AUTO

Sui richiami anche GM deve seguire l’esempio Hyundai

Sulle Chevy Bolt EV prima versione non erano state sostituite le celle LG Chem come avvenuto per i clienti di Kona e Ioniq; ma procrastinare e “cura del software” non è servito: nuove batterie su 68.000 elettriche americane

General Motors da ieri sta richiamando migliaia di Chevrolet Bolt prima generazione (costruite in America ma vendute anche in Europa come Opel Ampera) per la seconda volta in meno di un anno: per il potenziale rischio di incendio dovuto a fenomeni di thermal runaway riguardanti le celle di queste elettriche pure.

A costringere la casa di Detroit al nuovo richiamo sono stati altri due recenti incendi di Bolt EV regolarmente parcheggiate, non coinvolte in impatti o incidenti. GM ha dovuto confermare alla stampa specializzata americana che almeno uno degli incendi ha riguardato un modello che era stato già sottoposto ai precedenti richiami.

Il punto è che la casa americana aveva proceduto a richiamo con interventi soltanto sul software. Ma questa volta al richiamo in corso che riguarda i model year dal 2017, come quella della foto di apertura, al 2019, riguarderà 68.000 veicoli, di cui 50.925 americani e altre vendute in Asia ed Europa. Tutti i veicoli erano equipaggiati con celle costruite nell’impianto di Ochang, in Corea del Sud, appartenente al produttore LG Chem, che dallo scorso anno si chiama LG Energy Solution.
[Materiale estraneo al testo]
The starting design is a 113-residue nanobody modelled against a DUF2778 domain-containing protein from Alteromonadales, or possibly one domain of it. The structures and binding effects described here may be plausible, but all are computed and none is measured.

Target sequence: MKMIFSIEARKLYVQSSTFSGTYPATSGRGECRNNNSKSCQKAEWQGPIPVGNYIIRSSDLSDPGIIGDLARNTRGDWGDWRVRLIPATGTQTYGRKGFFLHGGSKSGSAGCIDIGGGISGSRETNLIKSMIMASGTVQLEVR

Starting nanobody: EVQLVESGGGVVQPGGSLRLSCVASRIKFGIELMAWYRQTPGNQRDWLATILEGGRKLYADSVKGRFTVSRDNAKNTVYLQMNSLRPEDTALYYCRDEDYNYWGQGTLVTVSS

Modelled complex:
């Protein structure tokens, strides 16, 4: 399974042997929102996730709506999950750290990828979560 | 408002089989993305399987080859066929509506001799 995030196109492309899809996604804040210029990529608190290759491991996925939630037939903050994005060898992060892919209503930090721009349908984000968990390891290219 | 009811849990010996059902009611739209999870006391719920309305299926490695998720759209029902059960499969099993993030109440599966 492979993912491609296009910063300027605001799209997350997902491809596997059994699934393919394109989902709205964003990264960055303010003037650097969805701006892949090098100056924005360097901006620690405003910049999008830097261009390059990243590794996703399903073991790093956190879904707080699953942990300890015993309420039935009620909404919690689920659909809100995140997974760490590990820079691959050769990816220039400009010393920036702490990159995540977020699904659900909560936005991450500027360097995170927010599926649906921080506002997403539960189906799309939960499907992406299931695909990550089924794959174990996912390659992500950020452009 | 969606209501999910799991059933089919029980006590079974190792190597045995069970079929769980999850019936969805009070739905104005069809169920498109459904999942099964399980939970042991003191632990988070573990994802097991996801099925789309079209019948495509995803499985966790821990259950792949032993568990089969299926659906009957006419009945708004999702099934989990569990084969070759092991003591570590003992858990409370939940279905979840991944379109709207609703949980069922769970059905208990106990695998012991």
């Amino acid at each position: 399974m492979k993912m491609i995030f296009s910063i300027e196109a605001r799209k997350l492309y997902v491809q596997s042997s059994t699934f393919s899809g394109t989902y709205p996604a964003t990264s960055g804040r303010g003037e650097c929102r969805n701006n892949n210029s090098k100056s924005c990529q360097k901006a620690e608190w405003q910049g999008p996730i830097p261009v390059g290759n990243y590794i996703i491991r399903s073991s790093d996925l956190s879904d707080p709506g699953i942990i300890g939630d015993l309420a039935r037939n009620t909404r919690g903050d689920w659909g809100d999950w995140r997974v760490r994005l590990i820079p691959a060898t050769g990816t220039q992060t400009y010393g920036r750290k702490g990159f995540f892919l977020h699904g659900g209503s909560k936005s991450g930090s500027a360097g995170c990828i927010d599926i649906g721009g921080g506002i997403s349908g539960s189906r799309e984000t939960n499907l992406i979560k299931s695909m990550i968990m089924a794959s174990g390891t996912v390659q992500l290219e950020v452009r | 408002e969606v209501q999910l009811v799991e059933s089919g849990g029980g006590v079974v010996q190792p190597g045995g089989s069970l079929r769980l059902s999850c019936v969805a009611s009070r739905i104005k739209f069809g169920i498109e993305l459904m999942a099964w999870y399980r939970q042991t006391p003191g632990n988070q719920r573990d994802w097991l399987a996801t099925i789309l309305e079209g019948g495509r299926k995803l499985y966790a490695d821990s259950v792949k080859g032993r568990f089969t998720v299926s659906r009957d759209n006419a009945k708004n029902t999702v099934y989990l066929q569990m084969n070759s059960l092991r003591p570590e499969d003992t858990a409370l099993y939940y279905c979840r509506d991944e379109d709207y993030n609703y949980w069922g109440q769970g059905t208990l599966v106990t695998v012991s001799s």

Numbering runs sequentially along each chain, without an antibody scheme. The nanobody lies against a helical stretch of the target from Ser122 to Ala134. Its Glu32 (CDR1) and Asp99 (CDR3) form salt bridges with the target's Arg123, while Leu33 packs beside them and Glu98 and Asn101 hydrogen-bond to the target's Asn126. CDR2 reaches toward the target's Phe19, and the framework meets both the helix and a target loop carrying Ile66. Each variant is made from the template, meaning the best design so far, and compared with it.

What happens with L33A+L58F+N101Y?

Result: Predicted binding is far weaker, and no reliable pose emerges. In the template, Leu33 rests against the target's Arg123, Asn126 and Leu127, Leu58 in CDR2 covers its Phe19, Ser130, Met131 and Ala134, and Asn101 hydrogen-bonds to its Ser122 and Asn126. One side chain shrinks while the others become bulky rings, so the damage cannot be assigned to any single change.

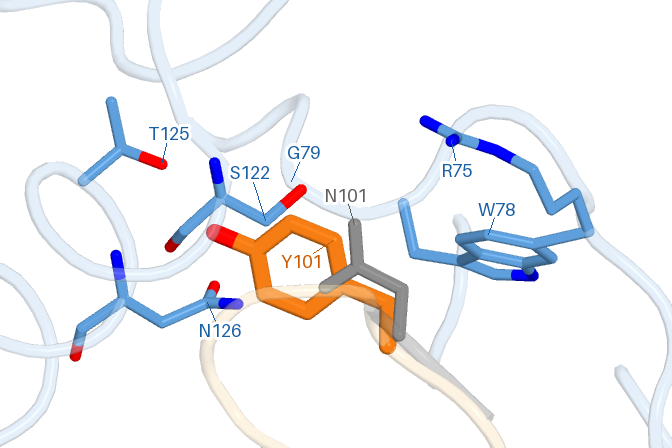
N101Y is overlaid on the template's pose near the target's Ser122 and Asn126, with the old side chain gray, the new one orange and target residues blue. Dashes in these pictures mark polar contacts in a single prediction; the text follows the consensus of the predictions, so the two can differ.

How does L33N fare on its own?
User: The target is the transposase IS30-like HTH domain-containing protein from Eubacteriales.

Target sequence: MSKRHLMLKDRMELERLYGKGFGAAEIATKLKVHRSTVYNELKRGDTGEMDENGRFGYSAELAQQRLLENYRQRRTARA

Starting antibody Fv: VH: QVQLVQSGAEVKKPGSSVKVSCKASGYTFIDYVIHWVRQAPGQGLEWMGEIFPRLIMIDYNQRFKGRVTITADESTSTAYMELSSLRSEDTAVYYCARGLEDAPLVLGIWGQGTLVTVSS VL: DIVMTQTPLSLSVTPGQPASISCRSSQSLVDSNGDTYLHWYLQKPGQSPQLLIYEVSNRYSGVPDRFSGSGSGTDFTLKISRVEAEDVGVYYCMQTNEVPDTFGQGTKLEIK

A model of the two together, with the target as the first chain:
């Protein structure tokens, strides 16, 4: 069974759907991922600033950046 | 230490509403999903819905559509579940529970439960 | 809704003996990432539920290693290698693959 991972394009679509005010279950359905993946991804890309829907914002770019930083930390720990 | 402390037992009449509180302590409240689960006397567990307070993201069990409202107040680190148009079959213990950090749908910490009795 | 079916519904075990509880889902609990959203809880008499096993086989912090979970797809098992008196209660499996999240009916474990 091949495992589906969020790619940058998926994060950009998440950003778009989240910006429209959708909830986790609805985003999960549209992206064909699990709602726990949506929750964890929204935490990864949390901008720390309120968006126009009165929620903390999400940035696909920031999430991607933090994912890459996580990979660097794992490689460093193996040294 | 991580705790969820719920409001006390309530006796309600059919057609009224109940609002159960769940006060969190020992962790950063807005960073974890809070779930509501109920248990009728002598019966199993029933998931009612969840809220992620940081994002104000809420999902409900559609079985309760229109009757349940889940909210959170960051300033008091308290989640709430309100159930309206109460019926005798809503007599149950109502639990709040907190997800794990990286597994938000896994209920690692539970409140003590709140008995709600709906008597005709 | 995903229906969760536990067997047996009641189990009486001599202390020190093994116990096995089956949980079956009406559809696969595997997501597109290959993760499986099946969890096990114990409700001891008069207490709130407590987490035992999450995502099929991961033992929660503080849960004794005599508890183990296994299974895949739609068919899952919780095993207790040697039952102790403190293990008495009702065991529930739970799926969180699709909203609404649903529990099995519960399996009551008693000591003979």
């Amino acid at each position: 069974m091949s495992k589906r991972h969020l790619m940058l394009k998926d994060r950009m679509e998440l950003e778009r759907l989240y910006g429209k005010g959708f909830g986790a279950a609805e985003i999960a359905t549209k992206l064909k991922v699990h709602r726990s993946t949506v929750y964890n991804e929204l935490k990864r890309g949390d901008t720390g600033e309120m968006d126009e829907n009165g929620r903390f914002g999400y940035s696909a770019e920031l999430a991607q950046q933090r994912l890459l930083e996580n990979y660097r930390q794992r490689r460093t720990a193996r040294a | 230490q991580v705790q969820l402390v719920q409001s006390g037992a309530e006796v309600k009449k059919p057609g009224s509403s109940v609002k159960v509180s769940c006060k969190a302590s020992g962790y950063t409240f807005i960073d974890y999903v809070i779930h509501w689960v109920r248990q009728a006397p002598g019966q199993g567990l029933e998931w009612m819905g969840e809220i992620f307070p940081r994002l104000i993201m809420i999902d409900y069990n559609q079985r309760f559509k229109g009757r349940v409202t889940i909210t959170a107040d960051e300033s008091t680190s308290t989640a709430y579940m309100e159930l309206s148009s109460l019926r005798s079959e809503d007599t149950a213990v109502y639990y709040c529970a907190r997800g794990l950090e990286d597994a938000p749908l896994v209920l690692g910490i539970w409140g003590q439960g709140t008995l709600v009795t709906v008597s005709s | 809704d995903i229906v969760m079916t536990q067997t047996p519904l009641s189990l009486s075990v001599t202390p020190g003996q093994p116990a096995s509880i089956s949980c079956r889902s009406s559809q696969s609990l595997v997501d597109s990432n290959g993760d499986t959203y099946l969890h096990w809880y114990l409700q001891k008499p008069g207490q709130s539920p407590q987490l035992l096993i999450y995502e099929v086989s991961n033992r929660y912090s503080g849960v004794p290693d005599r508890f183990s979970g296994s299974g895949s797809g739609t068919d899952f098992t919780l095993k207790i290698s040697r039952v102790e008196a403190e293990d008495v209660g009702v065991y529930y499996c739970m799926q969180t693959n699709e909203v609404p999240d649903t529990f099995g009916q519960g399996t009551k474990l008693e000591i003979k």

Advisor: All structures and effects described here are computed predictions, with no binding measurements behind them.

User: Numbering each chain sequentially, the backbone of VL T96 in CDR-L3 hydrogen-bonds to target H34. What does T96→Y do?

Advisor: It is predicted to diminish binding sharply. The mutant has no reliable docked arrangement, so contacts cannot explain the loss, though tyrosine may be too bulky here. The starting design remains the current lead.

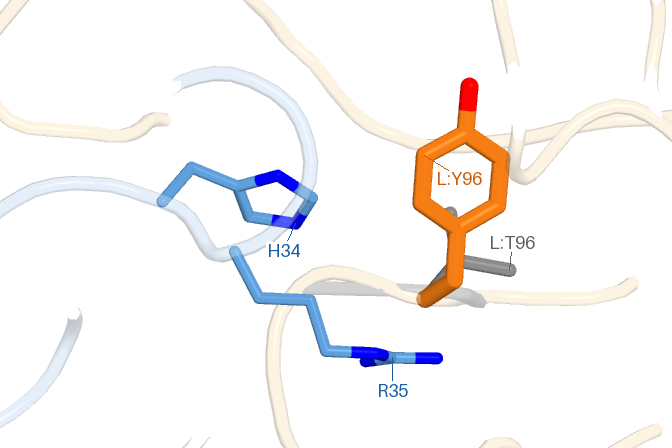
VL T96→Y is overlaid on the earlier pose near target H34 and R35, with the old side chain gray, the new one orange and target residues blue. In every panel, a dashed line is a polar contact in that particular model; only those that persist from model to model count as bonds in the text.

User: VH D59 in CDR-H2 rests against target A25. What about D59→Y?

“Come parte dell’impegno GM verso la sicurezza, esperti di GM e LG hanno identificato la presenza simultanea di due rari difetti di manifattura nelle stesse celle come causa originaria di incendi alle batterie di talune Chevrolet Bolt EV”, recita la nota ufficiale.
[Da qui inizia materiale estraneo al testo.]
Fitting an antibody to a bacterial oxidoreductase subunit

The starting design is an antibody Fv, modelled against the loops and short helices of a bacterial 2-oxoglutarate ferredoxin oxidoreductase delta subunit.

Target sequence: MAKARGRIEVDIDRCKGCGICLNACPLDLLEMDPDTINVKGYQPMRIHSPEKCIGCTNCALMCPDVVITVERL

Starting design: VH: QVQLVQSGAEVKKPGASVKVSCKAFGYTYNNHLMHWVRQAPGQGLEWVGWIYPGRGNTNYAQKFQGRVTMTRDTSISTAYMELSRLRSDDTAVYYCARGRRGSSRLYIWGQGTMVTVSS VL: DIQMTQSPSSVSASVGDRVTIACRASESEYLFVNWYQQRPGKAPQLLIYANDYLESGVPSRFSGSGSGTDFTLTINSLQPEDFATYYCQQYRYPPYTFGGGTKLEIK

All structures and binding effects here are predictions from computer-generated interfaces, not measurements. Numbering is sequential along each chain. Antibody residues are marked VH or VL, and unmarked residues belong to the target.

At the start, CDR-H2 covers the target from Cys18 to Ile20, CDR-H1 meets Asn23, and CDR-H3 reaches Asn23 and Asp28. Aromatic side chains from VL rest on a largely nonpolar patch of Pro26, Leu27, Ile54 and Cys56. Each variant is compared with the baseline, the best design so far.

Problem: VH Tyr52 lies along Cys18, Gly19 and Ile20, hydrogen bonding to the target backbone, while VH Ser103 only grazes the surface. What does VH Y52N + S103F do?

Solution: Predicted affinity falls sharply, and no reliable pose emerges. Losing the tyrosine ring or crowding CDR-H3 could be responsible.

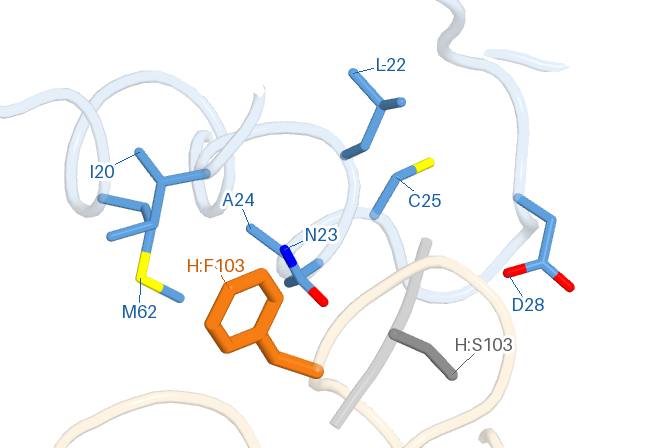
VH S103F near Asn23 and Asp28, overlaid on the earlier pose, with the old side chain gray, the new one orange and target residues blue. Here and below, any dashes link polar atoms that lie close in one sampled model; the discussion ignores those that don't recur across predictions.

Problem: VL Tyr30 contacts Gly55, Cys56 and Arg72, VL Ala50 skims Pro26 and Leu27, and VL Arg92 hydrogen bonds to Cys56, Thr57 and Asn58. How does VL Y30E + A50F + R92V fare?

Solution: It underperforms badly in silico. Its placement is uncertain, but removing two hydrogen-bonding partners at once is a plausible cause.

La cosa importante e sostanziale è che dopo aver puntato i piedi col primo richiamo, contando sulla possibilità di riparare al difetto con interventi via software come era stato affermato la scorsa primavera, questa volta GM (ed LG Chem), interverranno sostituendo i moduli difettosi nella gamma interessata dai richiami. In pratica un bagno di sangue economico, considerando quanto costerà ai partner sostituire le celle di 68.000 auto.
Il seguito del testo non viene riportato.